A great many right-wingers would agree with Frank Chodorov,
the author of The Income Tax: The Root of All Evil,
that this campaign began with the passage of the income-tax
amendment to the Constitution in 1913.
The second contention is that top government
officialdom has been so infiltrated by Communists that American
policy, at least since the days leading up to Pearl Harbor,
has been dominated by men who were shrewdly and consistently
selling out American national interests.
Finally, the country is infused with a network
of Communist agents, just as in the old days it was infiltrated
by Jesuit agents, so that the whole apparatus of education,
religion, the press, and the mass media is engaged in a common
effort to paralyze the resistance of loyal Americans.
Perhaps the most representative document of
the McCarthyist phase was a long indictment of Secretary of
State George C. Marshall, delivered in 1951 in the Senate by
senator McCarthy, and later published in a somewhat different
form. McCarthy pictured Marshall was the focal figure in a betrayal
of American interests stretching in time from the strategic
plans for World War II to the formulation of the Marshall Plan.
Marshal was associated with practically every American failure
or defeat, McCarthy insisted, and none of this was either accident
or incompetence. There was a “baffling pattern” of Marshall’s
interventions in the war, which always conduced to the well-being
of the Kremlin.
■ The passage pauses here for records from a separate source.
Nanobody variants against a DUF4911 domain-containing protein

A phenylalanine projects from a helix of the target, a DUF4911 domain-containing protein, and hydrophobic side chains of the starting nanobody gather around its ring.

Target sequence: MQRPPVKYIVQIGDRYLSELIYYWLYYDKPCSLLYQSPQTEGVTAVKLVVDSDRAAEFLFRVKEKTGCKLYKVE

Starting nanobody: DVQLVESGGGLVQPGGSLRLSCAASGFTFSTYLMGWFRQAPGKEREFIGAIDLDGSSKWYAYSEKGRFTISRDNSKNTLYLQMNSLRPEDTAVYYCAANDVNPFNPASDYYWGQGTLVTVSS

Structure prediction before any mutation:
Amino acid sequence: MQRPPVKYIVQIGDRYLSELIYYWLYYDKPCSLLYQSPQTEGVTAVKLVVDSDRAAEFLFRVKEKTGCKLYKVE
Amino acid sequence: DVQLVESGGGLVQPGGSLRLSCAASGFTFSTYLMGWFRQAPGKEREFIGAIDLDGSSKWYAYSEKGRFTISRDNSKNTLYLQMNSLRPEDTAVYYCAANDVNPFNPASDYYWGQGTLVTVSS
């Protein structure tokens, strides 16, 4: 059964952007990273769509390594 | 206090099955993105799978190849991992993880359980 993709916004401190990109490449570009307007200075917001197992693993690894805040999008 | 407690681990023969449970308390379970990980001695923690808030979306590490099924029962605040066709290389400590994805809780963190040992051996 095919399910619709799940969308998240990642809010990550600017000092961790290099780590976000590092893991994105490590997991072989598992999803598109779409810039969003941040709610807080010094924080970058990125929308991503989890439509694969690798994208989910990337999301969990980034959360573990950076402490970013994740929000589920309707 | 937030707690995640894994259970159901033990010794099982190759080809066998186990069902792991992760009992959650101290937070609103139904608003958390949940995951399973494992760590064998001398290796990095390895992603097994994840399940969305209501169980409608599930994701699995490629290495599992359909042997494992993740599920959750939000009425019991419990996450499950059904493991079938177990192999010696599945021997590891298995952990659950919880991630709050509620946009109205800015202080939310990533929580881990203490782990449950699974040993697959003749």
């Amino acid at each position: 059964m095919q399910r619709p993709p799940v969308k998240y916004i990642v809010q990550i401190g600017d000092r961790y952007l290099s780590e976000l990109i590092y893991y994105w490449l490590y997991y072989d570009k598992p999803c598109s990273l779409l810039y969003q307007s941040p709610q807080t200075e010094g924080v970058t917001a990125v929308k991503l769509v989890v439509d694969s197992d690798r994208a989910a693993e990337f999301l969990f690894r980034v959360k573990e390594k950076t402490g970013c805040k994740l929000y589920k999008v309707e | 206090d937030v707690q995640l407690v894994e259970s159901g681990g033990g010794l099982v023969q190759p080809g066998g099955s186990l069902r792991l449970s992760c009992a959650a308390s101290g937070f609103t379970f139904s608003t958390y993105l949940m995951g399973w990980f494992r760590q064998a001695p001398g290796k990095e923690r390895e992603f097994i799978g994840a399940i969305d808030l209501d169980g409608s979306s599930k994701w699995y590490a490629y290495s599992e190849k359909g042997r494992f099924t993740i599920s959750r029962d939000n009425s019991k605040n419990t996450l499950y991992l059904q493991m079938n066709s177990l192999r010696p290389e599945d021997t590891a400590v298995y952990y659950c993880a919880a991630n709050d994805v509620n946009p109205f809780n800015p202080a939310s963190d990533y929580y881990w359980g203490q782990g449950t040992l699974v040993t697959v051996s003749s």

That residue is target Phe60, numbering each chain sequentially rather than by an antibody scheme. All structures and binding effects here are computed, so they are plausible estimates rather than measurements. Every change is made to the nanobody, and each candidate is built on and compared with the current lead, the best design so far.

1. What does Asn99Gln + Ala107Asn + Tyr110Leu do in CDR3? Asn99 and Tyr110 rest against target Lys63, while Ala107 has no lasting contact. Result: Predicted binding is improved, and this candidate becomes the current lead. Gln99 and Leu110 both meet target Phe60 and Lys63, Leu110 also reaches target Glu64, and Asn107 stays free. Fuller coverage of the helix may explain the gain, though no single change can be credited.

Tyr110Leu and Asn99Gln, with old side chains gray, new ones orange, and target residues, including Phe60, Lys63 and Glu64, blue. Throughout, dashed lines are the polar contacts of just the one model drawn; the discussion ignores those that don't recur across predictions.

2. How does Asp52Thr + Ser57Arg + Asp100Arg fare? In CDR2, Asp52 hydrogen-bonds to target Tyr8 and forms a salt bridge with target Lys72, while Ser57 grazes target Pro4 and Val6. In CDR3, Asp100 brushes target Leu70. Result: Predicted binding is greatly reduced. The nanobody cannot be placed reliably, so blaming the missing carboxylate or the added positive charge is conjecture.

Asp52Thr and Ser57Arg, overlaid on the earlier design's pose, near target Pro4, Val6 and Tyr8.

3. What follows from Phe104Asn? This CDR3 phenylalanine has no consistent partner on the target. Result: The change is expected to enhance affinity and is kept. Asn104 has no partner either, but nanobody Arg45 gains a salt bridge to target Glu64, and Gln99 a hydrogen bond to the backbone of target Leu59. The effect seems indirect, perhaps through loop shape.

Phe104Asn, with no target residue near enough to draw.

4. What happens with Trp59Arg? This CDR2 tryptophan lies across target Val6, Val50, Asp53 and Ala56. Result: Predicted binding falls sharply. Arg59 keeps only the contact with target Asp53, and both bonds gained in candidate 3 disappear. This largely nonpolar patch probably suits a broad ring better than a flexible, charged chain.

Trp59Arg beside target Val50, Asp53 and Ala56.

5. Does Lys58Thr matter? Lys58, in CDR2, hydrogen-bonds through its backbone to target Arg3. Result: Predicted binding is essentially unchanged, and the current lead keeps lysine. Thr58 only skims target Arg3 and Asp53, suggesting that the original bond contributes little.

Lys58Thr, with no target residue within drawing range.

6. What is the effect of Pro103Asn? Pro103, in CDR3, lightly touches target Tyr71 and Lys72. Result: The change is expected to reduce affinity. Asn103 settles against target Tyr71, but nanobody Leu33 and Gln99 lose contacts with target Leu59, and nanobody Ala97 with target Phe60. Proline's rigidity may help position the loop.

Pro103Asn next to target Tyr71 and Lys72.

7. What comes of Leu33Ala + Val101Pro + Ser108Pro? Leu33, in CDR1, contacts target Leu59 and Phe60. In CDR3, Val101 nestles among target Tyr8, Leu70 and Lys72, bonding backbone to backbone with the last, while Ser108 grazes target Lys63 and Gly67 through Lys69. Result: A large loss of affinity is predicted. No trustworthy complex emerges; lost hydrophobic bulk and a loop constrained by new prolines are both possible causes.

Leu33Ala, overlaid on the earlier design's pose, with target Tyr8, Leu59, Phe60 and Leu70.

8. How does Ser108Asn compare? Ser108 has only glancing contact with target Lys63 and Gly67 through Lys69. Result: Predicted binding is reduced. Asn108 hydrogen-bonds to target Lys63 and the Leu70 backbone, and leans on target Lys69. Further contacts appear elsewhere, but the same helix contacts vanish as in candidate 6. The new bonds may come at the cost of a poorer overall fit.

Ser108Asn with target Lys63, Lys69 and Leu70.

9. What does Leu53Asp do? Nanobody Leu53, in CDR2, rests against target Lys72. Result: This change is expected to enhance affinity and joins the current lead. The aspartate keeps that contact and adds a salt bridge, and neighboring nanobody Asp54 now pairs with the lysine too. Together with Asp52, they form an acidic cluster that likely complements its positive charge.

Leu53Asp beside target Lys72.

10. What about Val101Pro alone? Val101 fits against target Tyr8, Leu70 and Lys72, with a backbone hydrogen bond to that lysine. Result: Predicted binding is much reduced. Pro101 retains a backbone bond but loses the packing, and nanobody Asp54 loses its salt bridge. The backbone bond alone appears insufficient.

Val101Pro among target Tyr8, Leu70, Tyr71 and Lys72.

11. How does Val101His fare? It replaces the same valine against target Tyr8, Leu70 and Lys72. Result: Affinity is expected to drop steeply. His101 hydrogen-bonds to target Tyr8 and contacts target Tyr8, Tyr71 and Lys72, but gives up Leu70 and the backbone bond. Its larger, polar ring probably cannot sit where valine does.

The sharp decline in America’s relative strength
from 1945 to 1951 did not “just happen”; it was “brought about,
step by step, by will and intention,” the consequence not of
mistakes but of a treasonous conspiracy, “a conspiracy on a
scale so immense as to dwarf any previous such venture in the
history of man.”
Today, the mantle of McCarthy has fallen on
a retired candy manufacturer, Robert H. Welch, Jr., who is less
strategically placed and has a much smaller but better organized
following than the Senator. A few years ago Welch proclaimed
that “Communist influences are now in almost complete control
of our government”—note the care and scrupulousness of that
“almost.” He has offered a full scale interpretation of our
recent history n which Communists figure at every turn: They
started a run on American banks in 1933 that forced their closure;
they contrived the recognition of the Soviet Union by the United
States in the same year, just in time to save the Soviets from
economic collapse; they have stirred up the fuss over segregation
in the South; they have taken over the Supreme Court and made
it “one of the most important agencies of Communism.”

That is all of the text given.